*** Block opens ***
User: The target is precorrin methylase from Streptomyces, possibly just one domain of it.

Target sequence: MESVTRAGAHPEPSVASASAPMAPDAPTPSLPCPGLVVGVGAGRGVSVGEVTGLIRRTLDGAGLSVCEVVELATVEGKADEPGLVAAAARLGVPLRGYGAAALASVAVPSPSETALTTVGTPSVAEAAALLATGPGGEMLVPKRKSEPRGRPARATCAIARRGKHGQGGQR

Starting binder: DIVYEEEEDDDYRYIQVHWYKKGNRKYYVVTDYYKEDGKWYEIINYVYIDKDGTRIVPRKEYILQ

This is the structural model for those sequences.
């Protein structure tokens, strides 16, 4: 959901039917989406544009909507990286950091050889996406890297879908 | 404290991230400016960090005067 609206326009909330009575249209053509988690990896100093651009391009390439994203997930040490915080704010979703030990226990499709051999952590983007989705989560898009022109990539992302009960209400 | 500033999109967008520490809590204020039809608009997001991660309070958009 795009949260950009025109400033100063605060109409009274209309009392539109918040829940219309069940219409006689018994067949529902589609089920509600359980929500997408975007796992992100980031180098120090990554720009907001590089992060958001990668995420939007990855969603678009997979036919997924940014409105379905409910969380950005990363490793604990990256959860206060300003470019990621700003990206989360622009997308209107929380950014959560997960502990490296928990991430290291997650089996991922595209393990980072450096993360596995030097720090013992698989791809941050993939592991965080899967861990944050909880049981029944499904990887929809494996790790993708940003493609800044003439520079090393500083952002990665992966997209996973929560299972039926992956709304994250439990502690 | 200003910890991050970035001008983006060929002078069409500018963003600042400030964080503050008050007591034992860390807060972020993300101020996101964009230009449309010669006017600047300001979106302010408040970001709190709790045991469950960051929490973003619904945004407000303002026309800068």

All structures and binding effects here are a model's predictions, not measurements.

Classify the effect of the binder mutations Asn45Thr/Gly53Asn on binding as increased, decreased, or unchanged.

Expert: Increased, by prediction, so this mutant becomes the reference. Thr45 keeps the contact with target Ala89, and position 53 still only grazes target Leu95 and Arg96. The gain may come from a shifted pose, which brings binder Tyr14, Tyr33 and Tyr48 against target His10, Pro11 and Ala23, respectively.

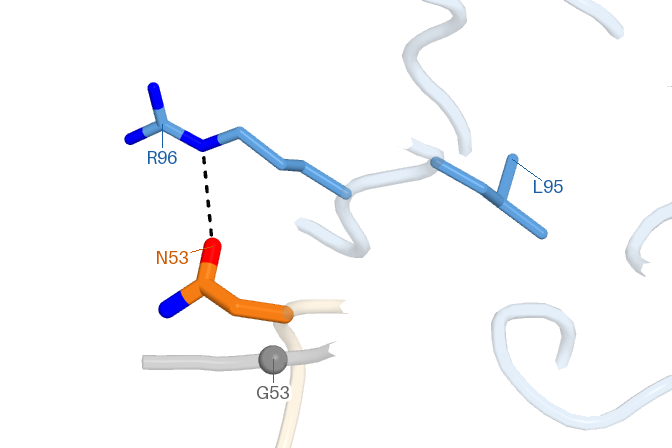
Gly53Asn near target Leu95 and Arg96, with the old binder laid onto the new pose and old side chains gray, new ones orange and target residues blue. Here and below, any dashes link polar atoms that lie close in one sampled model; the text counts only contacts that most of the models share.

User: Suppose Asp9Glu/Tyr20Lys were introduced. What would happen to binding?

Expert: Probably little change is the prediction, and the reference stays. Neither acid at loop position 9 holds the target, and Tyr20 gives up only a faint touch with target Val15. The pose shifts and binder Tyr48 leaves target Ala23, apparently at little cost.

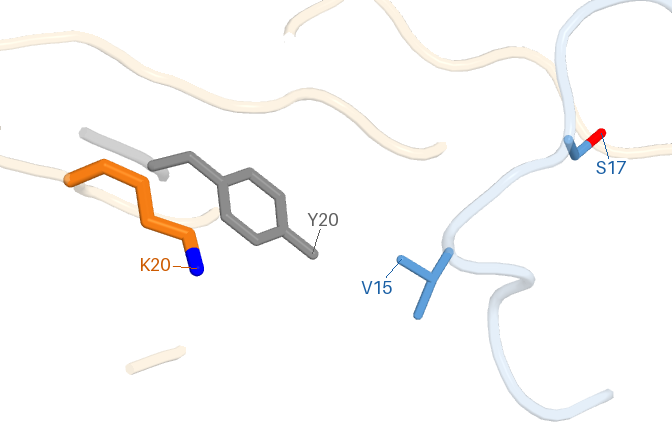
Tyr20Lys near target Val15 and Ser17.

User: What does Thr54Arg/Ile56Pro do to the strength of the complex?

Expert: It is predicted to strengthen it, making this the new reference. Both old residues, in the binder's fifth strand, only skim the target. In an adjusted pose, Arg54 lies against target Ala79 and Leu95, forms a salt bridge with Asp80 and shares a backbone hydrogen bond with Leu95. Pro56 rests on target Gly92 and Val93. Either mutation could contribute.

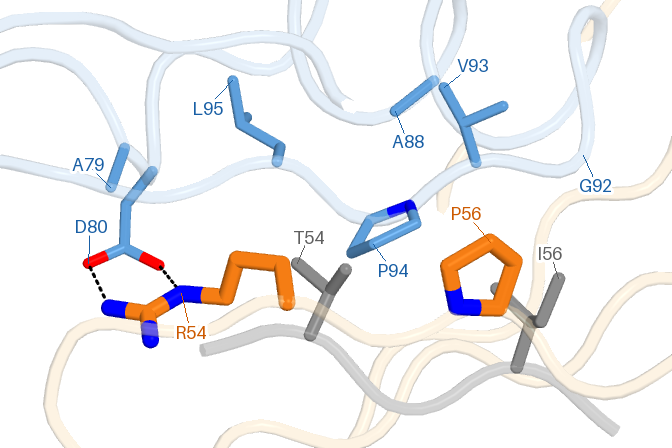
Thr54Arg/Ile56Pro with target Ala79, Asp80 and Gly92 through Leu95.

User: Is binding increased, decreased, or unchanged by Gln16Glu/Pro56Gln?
*** Block closes ***
§ **TASK DESCRIPTION**:
The required response consists solely of the lines from the line containing "User: Suppose Asp9Glu/Tyr20Lys" through the end of the listing, both ends included, copied exactly without pictures.

§ **SOLUTION TO THIS PROBLEM**:
User: Suppose Asp9Glu/Tyr20Lys were introduced. What would happen to binding?

Expert: Probably little change is the prediction, and the reference stays. Neither acid at loop position 9 holds the target, and Tyr20 gives up only a faint touch with target Val15. The pose shifts and binder Tyr48 leaves target Ala23, apparently at little cost.

Tyr20Lys near target Val15 and Ser17.

User: What does Thr54Arg/Ile56Pro do to the strength of the complex?

Expert: It is predicted to strengthen it, making this the new reference. Both old residues, in the binder's fifth strand, only skim the target. In an adjusted pose, Arg54 lies against target Ala79 and Leu95, forms a salt bridge with Asp80 and shares a backbone hydrogen bond with Leu95. Pro56 rests on target Gly92 and Val93. Either mutation could contribute.

Thr54Arg/Ile56Pro with target Ala79, Asp80 and Gly92 through Leu95.

User: Is binding increased, decreased, or unchanged by Gln16Glu/Pro56Gln?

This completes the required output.